Cirrhosis is the development of scar tissue, fibrosis, and regenerative nodules that replace the normal functional parts of the liver, blocking the portal flow of blood through the liver causing liver failure. It is a consequence of chronic liver disease.
Cirrhosis is most commonly caused by alcoholism, hepatitis B and C, and fatty liver disease, but has many other possible causes. Some cases have no unknown cause (idiopathic).
Cirrhosis and chronic liver disease were the 10th leading cause of death for men and the 12th for women in North America in 2001, killing about 27,000 people each year.
Many people with cirrhosis do not experience any symptoms in the early stages of the disease. However, as scar tissue replaces healthy cells, liver function may begin to fail, causing the following symptoms.

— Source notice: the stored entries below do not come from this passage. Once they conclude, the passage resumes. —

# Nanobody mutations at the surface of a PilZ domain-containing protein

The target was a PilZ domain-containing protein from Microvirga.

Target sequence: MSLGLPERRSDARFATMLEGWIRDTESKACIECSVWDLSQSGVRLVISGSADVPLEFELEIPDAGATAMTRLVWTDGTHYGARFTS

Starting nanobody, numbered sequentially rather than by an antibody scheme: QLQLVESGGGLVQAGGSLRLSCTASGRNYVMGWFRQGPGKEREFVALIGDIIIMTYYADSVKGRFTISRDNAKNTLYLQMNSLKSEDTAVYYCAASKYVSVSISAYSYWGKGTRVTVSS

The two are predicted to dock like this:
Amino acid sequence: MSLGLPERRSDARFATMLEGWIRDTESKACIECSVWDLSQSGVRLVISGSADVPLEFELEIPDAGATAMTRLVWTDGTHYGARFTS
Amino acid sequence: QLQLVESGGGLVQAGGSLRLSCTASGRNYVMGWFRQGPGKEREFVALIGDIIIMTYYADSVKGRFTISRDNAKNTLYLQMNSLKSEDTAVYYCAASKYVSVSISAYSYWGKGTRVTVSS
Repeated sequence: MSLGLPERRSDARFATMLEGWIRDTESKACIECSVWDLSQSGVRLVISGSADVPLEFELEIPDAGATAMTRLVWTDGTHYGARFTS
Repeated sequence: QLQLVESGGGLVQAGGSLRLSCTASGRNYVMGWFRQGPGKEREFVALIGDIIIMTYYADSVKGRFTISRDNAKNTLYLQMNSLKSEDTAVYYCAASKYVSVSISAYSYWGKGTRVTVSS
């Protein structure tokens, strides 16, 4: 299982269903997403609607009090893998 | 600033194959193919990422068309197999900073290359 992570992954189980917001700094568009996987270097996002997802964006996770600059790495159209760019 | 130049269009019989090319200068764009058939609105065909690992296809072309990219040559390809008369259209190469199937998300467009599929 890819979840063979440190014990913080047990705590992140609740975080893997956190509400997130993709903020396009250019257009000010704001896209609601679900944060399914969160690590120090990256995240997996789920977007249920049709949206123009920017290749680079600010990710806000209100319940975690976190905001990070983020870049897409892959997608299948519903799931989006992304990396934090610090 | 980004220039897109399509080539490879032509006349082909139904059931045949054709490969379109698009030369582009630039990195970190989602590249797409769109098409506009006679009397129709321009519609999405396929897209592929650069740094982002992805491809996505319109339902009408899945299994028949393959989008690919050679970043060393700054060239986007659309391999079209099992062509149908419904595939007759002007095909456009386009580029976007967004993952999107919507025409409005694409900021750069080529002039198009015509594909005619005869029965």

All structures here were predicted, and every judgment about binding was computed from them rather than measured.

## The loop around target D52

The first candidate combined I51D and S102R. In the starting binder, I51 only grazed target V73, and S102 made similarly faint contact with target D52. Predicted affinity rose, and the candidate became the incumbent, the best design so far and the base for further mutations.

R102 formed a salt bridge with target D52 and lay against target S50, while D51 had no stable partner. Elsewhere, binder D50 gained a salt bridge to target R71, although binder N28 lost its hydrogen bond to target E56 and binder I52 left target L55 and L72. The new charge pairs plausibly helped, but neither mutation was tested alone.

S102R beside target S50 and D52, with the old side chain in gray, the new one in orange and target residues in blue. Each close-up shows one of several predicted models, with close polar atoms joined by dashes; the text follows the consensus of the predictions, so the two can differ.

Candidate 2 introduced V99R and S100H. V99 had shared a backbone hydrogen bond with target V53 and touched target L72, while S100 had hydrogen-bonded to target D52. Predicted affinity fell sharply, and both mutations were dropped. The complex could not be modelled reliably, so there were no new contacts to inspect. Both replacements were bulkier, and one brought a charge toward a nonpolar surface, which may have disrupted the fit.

- Development of spider-like red spots on the chest, face or arms
- Loss of appetite
- Weight loss
- Difficulty concentrating
- Impaired sleep
- Poor memory
- Accumulation of fluid in the abdomen and/or legs
- Yellowish color of the skin and eyes (jaundice)
- Dark urine
- Weakness and decreased muscle mass
- Gastrointestinal bleeding
- Coma, in severe cases
Cirrhosis is generally irreversible, and treatment usually focuses on preventing progression and complications. In advanced stages of cirrhosis the only option is a liver transplant.